Operations stopped at the oil export terminal in the Turkish port of Ceyhan, which has a capacity of one million barrels per day, following a major earthquake struck the region.
Saudi Arabia, the largest oil exporter in the world, raised the day before yesterday, its crude prices to buyers from Asia for the first time in six months, amid expectations of a recovery in demand, especially from China.
On the other hand, the CEO of Aramco Trading Company said yesterday, Tuesday, that the company currently sells six million barrels per day of crude oil and products.
Saudi Aramco and other oil producers in the Middle East have stepped up their commercial efforts as a way to raise income following the collapse of oil prices in 2014.
These producers slowly gained market share from oil majors and commodity trading groups, using access to their own grades and strength in the refining sector to compete aggressively.

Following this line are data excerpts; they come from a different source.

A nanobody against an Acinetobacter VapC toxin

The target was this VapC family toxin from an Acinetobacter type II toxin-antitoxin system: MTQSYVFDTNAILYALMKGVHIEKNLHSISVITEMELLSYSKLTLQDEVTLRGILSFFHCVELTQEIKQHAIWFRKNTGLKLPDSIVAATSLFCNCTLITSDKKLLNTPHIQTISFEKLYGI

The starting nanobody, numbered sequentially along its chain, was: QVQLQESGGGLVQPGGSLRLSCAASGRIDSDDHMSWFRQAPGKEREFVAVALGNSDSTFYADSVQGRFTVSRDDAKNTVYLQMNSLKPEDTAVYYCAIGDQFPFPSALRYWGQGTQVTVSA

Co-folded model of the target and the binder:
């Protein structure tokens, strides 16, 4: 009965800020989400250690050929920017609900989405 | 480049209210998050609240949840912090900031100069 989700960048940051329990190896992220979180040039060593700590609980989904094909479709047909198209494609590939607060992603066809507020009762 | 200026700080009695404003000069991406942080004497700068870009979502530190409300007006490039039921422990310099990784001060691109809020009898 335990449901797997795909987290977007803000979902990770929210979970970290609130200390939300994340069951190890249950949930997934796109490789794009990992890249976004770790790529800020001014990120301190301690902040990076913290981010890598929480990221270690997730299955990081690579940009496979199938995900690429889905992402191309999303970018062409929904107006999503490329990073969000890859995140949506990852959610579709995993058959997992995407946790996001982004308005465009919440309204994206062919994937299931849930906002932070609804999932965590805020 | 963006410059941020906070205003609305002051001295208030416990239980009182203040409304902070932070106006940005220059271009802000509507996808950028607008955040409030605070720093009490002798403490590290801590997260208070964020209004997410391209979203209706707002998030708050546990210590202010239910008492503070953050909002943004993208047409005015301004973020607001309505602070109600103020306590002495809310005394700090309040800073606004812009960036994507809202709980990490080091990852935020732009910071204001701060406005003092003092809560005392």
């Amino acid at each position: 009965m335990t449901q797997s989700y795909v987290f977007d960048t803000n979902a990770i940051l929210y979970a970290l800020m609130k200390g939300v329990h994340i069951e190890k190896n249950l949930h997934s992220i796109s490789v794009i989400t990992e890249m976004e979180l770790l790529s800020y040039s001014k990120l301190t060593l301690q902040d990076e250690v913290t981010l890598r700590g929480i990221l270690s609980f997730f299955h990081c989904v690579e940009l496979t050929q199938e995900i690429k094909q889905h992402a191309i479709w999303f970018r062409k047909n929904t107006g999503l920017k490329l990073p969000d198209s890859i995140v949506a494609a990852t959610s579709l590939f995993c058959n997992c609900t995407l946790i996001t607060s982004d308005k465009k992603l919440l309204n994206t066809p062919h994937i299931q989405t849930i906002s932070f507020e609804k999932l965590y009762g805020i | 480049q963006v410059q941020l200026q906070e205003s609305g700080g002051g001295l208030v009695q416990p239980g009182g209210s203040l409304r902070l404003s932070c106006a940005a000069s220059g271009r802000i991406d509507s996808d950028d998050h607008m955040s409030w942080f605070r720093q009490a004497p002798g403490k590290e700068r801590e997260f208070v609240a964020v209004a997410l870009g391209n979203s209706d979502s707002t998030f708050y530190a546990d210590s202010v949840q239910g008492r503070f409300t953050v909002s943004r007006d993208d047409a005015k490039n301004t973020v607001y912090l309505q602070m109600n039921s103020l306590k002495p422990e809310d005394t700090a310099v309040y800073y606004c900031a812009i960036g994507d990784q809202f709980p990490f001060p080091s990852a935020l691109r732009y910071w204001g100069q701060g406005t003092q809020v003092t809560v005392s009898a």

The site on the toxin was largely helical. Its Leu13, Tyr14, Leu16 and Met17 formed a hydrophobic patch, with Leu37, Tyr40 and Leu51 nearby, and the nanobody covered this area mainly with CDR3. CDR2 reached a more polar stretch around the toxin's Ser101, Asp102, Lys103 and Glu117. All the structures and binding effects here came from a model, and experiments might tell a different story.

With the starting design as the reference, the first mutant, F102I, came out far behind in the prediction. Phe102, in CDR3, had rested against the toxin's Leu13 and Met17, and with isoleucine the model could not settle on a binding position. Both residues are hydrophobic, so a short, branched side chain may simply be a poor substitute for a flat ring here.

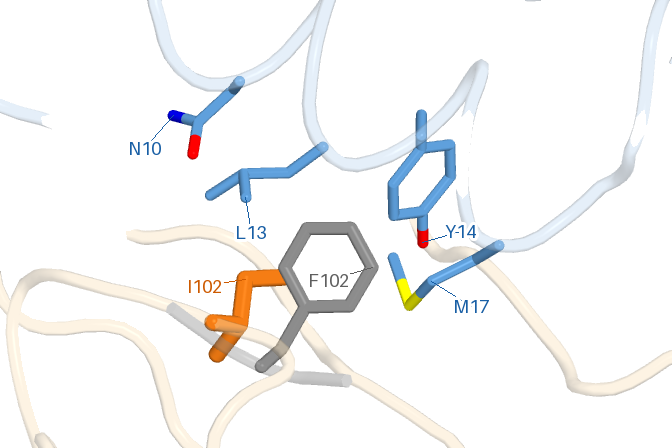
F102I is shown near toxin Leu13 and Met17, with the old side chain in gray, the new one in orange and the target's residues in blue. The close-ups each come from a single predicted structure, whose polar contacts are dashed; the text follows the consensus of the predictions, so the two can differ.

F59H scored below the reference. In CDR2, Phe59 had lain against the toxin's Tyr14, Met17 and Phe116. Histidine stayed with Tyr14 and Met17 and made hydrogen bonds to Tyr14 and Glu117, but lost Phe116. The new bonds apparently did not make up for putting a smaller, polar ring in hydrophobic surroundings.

Ibrahim Al-Buainain, CEO of the company, said during the Indian Energy Week conference in Bengaluru that the company is working very well and is expanding, and that it recently opened the Aramco Trading Company – America.
He pointed out that, therefore, the company’s sales amounted to regarding six million barrels per day (of all liquid products).
Motiva Trading, the trading arm of Aramco in Houston, USA, changed its name to Aramco Trading – America and became a wholly owned subsidiary of Aramco Trading earlier this year.
Under the purchase agreement, Aramco Trading – America became the sole supplier and contractor for Motiva, which owns the largest refinery in North America with a capacity of 630,000 barrels per day.